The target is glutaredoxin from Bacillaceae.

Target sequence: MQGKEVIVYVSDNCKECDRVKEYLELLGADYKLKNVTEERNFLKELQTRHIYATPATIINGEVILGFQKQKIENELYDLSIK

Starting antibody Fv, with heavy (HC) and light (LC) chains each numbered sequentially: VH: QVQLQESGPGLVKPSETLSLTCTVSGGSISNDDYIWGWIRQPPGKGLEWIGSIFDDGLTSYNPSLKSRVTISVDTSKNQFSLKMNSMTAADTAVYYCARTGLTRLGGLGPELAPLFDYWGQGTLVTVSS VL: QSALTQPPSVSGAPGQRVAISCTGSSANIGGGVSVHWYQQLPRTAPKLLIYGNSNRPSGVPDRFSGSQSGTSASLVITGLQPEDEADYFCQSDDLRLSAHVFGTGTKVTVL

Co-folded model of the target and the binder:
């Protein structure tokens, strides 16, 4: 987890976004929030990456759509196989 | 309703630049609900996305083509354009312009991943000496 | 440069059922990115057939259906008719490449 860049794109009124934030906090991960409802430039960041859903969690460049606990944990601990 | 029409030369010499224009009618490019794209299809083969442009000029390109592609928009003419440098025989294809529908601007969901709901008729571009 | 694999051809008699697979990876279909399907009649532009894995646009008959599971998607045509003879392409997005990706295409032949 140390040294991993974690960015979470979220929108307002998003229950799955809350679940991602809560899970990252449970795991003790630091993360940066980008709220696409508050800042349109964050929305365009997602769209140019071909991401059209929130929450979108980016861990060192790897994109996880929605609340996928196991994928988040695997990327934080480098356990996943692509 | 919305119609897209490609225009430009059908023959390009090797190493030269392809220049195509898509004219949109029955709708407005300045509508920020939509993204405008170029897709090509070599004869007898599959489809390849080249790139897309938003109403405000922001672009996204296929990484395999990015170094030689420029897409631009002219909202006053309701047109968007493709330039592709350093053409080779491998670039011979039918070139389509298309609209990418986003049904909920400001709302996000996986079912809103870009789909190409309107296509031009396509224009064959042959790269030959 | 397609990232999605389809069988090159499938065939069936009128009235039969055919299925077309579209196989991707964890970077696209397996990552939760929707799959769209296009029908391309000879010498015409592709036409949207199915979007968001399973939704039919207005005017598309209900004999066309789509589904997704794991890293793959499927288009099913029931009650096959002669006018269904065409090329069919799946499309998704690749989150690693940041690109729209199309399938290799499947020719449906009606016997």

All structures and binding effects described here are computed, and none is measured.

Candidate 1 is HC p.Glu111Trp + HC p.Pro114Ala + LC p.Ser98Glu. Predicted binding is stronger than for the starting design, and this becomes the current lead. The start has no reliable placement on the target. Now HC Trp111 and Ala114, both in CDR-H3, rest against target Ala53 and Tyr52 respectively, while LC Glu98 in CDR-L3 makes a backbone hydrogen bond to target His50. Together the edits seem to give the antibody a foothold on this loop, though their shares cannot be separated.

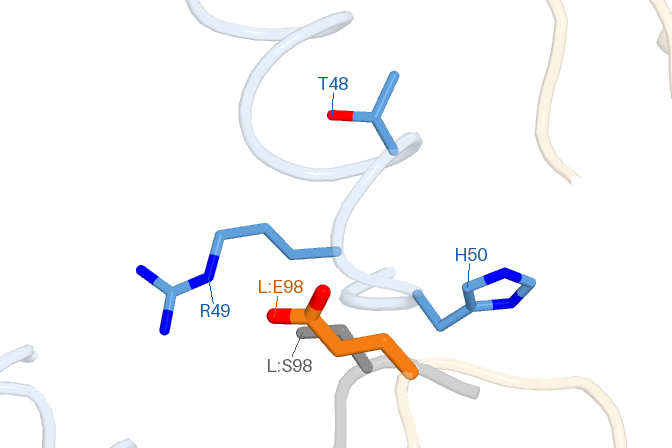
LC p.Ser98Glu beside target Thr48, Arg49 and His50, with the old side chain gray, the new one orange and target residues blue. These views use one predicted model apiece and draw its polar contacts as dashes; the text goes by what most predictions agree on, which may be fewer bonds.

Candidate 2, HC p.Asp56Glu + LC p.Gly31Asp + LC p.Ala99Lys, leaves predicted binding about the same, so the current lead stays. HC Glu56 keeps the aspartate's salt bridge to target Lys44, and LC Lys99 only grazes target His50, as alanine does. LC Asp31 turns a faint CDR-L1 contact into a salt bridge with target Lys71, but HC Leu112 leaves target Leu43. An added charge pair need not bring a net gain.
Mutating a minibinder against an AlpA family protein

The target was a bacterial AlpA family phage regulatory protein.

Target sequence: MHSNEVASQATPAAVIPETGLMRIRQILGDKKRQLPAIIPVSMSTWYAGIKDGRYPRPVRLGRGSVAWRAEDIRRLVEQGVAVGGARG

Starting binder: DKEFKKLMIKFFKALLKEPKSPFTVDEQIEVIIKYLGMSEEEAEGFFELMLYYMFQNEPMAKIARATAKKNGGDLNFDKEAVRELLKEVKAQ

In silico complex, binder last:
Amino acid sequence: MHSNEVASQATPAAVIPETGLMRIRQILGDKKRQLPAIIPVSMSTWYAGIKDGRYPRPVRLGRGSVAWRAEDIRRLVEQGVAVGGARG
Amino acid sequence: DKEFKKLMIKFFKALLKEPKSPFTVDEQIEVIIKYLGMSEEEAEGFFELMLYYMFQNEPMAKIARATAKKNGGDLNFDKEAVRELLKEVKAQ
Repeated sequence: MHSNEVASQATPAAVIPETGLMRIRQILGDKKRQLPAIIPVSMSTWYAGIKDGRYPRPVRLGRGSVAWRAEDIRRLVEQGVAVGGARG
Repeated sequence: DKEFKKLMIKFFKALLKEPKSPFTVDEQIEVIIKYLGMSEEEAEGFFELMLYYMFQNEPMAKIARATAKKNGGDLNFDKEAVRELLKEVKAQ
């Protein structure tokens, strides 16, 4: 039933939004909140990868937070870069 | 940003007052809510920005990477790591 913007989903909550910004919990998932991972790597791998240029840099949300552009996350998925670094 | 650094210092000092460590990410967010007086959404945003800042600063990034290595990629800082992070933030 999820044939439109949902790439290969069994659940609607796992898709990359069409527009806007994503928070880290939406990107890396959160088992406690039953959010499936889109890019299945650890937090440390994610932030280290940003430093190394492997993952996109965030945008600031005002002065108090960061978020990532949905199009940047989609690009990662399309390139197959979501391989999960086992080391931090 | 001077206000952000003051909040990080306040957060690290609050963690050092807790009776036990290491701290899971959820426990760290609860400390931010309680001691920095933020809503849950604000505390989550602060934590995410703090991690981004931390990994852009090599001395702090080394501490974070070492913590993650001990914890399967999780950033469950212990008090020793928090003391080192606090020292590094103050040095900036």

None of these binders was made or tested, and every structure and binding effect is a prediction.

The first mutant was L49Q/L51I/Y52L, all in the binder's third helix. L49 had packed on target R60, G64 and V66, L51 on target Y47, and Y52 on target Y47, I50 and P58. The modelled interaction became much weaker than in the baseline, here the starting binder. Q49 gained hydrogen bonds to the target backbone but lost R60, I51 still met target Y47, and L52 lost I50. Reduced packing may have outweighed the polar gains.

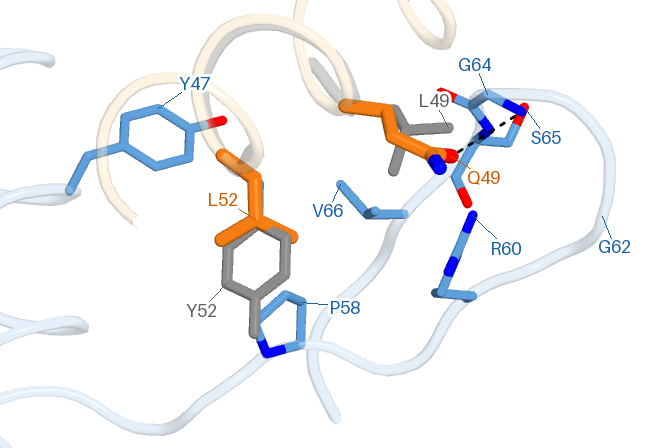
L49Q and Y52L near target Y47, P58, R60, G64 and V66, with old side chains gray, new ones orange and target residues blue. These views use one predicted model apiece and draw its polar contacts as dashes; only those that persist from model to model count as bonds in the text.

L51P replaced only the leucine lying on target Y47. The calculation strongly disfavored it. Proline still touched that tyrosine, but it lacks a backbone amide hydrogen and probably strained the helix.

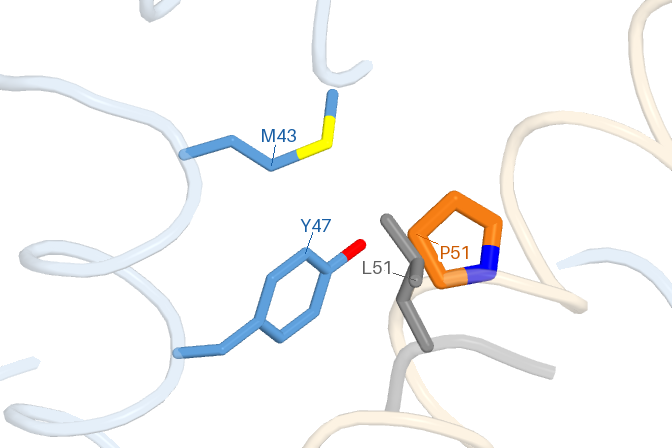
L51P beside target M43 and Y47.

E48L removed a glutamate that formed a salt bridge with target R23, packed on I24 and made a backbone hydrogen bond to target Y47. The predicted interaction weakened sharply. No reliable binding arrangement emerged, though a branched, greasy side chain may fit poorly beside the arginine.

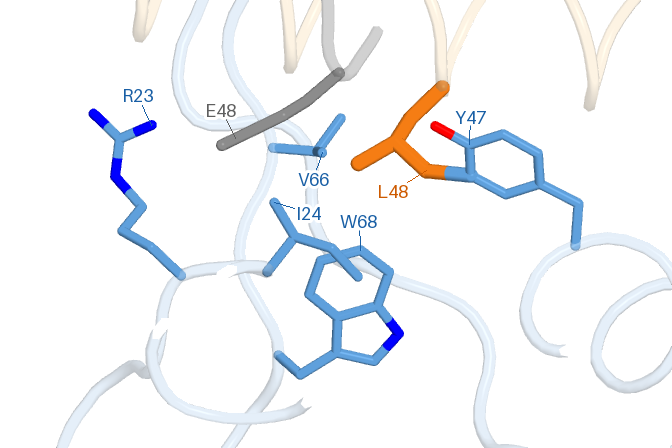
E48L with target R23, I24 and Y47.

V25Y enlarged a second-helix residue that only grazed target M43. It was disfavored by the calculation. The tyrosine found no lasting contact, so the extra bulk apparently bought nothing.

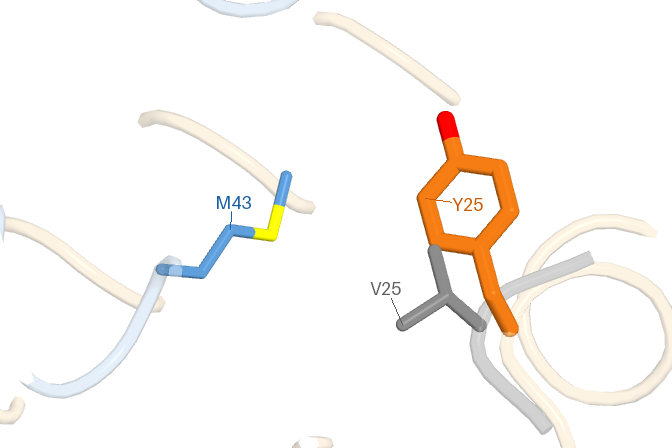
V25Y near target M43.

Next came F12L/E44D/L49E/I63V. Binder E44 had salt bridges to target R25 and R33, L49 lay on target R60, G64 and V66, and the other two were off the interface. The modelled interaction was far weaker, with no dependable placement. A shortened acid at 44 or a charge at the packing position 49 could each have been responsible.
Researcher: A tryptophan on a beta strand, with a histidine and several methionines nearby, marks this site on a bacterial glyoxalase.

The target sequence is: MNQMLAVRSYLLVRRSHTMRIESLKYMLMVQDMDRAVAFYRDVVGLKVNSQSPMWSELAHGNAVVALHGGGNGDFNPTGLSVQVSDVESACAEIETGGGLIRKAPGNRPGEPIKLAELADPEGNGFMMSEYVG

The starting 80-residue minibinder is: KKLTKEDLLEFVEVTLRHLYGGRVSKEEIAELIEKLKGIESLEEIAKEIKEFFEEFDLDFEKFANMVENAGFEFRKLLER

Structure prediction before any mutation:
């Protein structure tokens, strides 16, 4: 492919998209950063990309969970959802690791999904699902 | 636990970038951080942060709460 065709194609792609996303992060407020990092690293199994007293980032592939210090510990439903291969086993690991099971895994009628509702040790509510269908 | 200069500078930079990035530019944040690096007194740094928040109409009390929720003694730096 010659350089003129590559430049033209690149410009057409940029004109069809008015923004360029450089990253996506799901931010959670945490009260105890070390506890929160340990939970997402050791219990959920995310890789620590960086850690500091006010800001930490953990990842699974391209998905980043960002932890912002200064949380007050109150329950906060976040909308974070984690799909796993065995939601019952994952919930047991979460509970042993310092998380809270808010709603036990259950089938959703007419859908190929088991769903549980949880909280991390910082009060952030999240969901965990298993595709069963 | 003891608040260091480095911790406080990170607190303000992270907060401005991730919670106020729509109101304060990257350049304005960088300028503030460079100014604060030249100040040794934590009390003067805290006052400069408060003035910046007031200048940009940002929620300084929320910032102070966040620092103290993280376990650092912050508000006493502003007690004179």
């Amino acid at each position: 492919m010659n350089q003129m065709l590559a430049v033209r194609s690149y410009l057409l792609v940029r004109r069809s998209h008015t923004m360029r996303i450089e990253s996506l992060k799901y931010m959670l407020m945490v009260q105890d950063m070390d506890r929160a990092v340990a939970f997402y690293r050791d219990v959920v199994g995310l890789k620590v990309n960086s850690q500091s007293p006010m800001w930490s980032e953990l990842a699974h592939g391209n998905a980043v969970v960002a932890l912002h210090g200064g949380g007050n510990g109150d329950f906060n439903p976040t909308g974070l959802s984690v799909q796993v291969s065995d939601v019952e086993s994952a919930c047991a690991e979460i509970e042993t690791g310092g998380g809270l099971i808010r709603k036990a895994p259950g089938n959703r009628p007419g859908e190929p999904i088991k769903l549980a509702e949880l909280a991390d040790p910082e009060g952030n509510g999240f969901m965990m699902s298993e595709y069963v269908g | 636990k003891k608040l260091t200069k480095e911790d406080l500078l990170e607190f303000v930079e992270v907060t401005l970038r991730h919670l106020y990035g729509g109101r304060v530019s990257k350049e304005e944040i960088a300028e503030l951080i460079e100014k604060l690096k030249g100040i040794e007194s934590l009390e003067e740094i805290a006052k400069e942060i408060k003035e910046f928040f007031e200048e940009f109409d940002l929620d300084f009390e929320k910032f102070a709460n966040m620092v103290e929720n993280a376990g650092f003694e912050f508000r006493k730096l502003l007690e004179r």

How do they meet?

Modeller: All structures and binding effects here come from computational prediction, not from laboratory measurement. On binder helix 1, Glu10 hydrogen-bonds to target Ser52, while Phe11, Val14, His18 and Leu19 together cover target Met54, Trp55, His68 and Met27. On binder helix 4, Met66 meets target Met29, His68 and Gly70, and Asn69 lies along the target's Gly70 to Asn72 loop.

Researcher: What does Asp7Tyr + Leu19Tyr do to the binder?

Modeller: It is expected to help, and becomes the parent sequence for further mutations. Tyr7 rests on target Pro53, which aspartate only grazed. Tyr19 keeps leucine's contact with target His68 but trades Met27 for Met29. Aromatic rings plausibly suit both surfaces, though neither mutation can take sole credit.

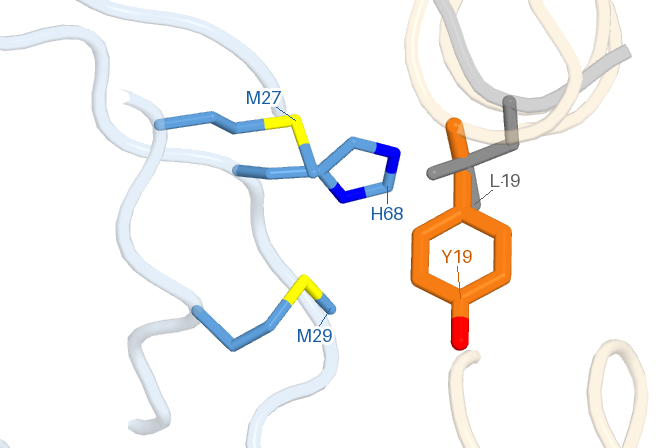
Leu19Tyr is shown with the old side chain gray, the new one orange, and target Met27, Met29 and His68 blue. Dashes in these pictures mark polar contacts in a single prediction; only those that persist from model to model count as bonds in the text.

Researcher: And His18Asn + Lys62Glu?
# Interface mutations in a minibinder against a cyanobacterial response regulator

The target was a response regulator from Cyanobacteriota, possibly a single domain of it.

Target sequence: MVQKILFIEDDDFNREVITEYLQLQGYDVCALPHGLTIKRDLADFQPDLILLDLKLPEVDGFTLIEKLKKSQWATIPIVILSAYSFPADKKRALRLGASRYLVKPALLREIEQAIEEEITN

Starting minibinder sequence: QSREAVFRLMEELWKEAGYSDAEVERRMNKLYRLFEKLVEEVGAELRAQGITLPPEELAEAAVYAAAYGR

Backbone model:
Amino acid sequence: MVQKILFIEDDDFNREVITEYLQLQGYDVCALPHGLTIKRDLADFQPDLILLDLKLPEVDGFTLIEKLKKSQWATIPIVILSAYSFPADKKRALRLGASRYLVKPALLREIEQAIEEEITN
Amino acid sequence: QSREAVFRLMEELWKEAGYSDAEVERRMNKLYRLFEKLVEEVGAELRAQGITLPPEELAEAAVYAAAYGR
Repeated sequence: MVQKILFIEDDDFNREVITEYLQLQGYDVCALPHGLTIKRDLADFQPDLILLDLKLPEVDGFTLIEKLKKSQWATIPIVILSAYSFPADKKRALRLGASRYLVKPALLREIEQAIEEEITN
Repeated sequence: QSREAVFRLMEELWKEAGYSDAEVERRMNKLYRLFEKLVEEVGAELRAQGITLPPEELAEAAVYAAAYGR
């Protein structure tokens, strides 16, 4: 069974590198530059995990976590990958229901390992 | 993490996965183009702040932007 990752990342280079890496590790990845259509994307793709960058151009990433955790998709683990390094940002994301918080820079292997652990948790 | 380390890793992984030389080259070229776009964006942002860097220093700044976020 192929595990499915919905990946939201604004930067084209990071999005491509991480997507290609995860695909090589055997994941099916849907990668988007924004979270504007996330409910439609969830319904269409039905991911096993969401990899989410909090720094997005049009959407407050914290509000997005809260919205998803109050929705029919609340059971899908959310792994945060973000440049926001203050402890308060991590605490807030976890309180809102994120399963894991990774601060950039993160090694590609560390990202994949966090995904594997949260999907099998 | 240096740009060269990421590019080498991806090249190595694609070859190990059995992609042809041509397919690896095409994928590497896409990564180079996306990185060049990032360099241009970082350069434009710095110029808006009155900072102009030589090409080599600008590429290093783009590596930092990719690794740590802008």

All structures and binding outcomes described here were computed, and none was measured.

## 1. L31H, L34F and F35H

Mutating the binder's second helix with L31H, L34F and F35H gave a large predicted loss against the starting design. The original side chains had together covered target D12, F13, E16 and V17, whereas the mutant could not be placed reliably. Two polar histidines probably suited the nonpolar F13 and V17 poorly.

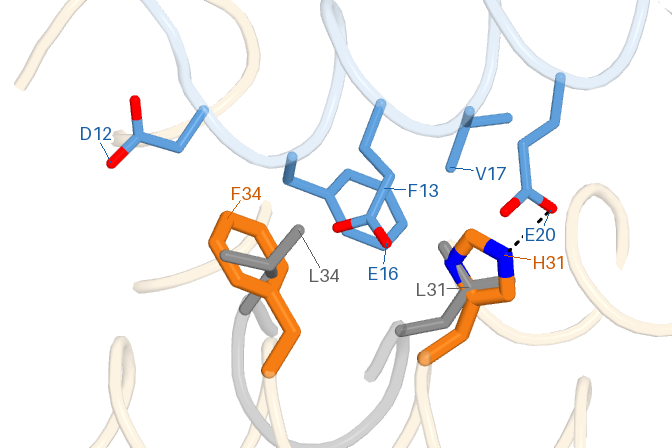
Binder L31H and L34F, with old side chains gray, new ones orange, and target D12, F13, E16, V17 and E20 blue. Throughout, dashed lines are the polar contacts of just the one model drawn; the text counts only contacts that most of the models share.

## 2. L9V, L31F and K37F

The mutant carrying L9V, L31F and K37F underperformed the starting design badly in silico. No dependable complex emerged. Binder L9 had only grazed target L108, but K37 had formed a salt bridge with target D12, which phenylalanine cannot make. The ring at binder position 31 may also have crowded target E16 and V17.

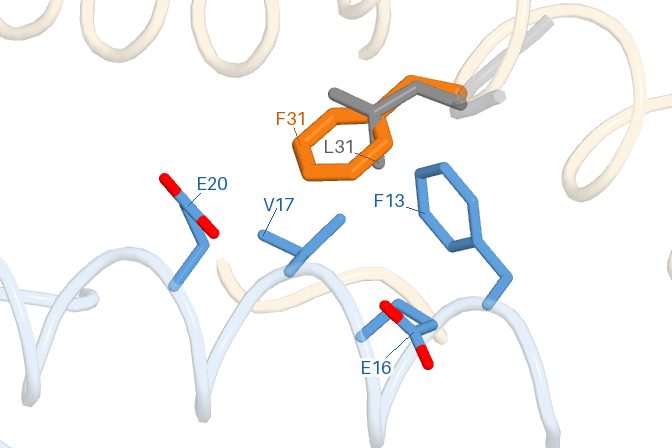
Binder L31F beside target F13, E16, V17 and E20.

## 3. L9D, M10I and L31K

## [INSTRUCTIONS TO FOLLOW]
Repeat exactly, and only, the run of lines from the start of the material above through the line that holds "Co-folded model of".

## [THE COMPLETED TASK]
The target is glutaredoxin from Bacillaceae.

Target sequence: MQGKEVIVYVSDNCKECDRVKEYLELLGADYKLKNVTEERNFLKELQTRHIYATPATIINGEVILGFQKQKIENELYDLSIK

Starting antibody Fv, with heavy (HC) and light (LC) chains each numbered sequentially: VH: QVQLQESGPGLVKPSETLSLTCTVSGGSISNDDYIWGWIRQPPGKGLEWIGSIFDDGLTSYNPSLKSRVTISVDTSKNQFSLKMNSMTAADTAVYYCARTGLTRLGGLGPELAPLFDYWGQGTLVTVSS VL: QSALTQPPSVSGAPGQRVAISCTGSSANIGGGVSVHWYQQLPRTAPKLLIYGNSNRPSGVPDRFSGSQSGTSASLVITGLQPEDEADYFCQSDDLRLSAHVFGTGTKVTVL

Co-folded model of the target and the binder:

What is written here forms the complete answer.